>>

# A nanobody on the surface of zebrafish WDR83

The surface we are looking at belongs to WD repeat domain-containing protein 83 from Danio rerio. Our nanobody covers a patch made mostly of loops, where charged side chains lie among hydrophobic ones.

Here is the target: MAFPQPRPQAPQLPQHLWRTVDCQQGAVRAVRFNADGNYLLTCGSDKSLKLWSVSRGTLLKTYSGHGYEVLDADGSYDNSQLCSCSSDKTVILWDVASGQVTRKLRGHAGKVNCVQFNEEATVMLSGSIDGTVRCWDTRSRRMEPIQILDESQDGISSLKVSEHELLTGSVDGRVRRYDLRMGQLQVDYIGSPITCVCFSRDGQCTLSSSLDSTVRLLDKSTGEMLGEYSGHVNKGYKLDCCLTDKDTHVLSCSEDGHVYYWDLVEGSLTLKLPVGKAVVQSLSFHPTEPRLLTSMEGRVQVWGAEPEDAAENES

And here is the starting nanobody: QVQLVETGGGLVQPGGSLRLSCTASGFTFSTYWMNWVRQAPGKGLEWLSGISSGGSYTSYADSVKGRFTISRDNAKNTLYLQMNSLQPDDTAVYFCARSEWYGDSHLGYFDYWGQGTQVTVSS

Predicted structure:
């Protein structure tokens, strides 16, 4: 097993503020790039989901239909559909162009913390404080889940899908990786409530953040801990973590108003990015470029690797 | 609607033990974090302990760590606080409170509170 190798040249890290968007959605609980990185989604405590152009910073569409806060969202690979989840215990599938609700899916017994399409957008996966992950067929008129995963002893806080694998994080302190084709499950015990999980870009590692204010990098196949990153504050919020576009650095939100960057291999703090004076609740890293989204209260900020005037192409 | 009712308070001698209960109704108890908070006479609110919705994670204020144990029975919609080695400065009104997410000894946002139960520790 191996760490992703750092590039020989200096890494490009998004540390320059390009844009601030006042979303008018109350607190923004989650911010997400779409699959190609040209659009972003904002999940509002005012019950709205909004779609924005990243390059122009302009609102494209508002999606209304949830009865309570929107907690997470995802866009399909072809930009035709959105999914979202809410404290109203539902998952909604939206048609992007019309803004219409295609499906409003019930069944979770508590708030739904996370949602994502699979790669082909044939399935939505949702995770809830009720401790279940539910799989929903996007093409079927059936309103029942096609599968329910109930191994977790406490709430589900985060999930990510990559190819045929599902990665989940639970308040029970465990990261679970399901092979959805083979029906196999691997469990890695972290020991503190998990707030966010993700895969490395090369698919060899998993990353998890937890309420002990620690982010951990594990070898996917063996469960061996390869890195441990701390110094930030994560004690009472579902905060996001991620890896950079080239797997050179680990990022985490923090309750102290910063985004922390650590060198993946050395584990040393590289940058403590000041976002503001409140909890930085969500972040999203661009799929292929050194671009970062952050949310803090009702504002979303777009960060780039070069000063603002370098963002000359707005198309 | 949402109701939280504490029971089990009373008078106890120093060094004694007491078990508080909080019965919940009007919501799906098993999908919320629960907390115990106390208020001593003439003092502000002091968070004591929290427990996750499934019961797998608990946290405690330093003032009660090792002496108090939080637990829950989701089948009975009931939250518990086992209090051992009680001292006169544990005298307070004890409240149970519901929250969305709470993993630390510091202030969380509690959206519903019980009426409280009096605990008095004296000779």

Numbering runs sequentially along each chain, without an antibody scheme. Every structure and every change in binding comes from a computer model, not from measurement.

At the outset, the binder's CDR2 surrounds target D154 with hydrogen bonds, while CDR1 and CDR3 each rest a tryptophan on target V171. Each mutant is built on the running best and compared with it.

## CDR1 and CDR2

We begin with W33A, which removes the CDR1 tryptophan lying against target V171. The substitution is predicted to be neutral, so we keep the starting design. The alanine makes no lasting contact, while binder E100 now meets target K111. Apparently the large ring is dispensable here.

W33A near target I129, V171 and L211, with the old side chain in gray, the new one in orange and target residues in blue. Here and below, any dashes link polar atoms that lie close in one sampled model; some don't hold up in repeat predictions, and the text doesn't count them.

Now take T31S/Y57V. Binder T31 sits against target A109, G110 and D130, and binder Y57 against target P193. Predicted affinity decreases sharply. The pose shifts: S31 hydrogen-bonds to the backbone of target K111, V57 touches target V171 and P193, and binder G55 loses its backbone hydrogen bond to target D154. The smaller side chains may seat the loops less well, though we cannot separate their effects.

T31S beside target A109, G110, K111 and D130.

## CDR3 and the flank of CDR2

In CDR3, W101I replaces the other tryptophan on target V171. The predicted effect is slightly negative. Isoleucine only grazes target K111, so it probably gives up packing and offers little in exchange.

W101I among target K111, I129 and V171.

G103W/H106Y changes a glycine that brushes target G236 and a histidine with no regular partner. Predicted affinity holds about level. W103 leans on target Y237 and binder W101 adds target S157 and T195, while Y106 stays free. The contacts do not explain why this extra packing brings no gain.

<<
>>

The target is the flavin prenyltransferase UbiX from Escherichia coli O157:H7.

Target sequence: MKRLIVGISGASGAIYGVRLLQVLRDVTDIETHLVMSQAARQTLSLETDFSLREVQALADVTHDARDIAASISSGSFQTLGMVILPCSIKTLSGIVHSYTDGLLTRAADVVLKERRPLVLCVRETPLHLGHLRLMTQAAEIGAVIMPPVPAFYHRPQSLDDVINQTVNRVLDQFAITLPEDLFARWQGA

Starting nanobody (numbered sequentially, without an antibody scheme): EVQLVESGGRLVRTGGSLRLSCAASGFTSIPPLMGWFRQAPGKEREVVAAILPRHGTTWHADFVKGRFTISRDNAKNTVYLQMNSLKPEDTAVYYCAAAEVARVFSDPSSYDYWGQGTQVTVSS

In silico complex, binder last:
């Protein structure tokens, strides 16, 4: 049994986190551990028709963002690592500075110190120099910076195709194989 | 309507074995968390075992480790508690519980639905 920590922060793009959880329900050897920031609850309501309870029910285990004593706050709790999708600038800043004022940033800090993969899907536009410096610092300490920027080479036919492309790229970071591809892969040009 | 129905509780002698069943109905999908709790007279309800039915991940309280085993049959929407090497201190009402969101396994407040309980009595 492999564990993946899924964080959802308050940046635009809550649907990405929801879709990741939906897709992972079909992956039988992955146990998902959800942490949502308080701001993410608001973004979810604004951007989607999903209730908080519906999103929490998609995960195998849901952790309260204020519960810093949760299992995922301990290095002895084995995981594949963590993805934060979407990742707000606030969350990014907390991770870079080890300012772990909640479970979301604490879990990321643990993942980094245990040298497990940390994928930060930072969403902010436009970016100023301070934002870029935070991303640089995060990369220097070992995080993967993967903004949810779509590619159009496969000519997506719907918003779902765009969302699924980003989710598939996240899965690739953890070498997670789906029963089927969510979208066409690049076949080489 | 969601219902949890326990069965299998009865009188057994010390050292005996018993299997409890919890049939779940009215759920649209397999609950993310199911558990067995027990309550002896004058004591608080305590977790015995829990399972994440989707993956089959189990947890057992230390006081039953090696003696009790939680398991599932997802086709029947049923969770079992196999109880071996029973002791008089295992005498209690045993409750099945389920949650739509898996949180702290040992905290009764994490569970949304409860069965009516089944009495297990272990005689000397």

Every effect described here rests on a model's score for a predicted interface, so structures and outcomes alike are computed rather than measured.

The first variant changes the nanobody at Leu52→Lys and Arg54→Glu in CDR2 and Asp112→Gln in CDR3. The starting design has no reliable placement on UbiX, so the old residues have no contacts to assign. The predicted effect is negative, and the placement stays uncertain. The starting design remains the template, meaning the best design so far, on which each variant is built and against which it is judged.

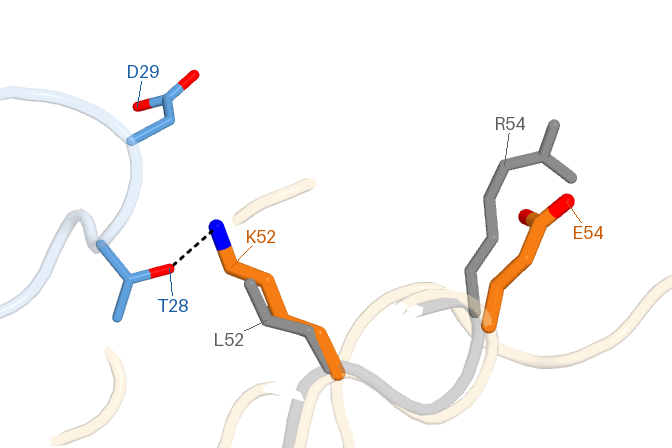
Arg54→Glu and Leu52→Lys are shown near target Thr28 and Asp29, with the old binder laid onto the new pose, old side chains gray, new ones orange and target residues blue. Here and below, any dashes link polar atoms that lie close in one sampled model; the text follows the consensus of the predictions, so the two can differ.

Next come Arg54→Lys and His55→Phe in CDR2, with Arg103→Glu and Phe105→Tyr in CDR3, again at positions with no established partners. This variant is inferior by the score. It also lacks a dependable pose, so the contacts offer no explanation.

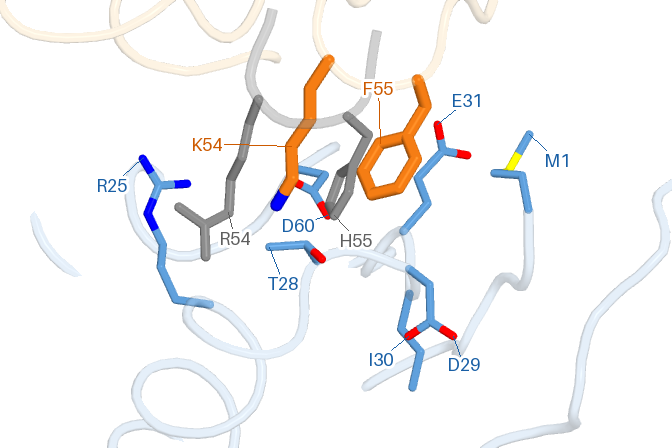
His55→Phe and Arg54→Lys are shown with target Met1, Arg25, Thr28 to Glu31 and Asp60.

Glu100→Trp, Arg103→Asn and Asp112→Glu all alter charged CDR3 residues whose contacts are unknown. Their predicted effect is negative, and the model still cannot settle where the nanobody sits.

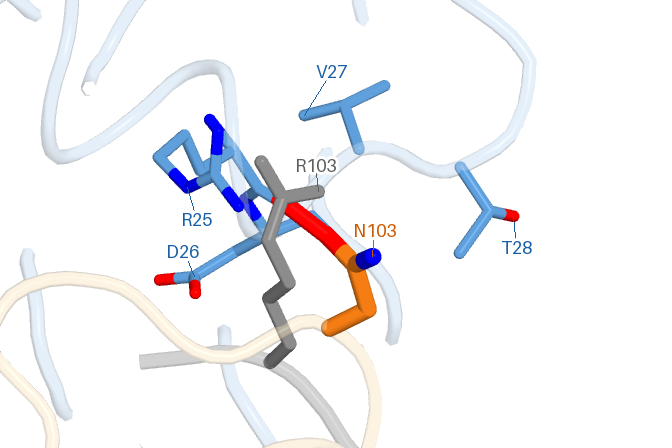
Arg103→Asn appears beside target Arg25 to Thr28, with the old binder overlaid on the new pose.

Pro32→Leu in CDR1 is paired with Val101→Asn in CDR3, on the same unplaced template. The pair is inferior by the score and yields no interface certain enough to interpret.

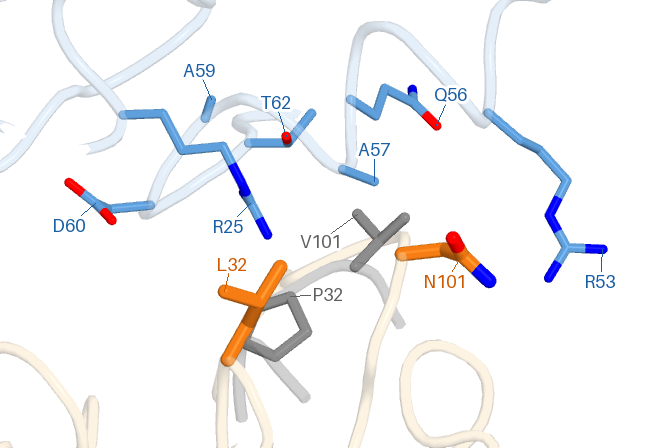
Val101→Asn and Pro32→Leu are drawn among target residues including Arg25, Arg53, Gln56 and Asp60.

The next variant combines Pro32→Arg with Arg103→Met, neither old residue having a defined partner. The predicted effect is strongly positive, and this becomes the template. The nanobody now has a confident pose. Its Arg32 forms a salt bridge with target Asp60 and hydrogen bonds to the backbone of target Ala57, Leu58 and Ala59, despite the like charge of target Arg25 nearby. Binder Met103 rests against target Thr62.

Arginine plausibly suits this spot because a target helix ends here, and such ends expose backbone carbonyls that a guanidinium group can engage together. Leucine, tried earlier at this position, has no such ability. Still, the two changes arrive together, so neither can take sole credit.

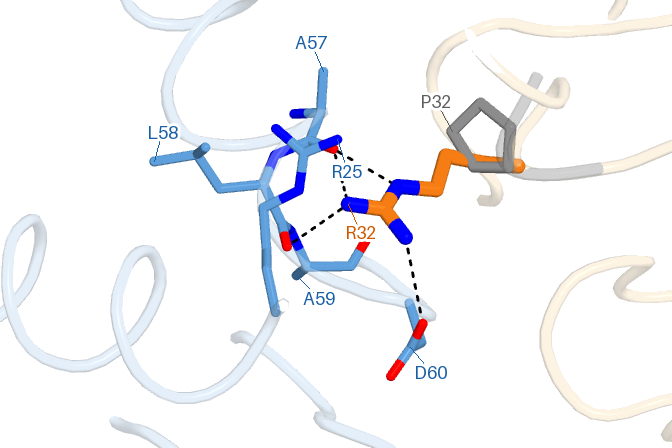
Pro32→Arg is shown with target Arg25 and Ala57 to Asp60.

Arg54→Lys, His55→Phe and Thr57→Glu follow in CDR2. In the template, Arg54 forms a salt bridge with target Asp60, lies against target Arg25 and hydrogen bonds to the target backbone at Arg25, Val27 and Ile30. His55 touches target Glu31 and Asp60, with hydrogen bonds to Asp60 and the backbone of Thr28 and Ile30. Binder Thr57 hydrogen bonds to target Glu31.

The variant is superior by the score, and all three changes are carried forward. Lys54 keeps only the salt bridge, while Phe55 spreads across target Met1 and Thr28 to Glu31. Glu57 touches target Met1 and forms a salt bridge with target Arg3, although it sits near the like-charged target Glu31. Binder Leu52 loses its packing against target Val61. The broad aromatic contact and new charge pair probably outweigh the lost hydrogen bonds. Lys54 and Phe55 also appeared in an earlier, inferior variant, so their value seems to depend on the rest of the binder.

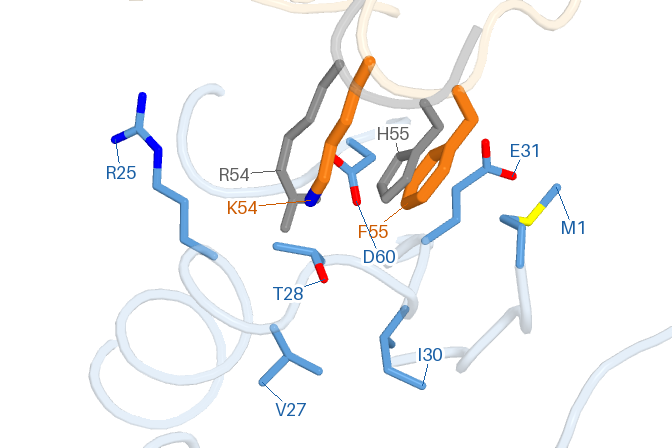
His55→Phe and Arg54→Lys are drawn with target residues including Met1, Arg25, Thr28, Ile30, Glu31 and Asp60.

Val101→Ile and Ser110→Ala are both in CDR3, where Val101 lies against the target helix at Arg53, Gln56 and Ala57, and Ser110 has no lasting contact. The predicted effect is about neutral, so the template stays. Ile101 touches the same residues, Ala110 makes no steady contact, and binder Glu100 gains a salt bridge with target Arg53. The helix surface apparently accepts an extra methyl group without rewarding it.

<<

Task directions:
Of the lines in the data, report each one containing the string "drawn".

Your solution:
Val101→Asn and Pro32→Leu are drawn among target residues including Arg25, Arg53, Gln56 and Asp60.
His55→Phe and Arg54→Lys are drawn with target residues including Met1, Arg25, Thr28, Ile30, Glu31 and Asp60.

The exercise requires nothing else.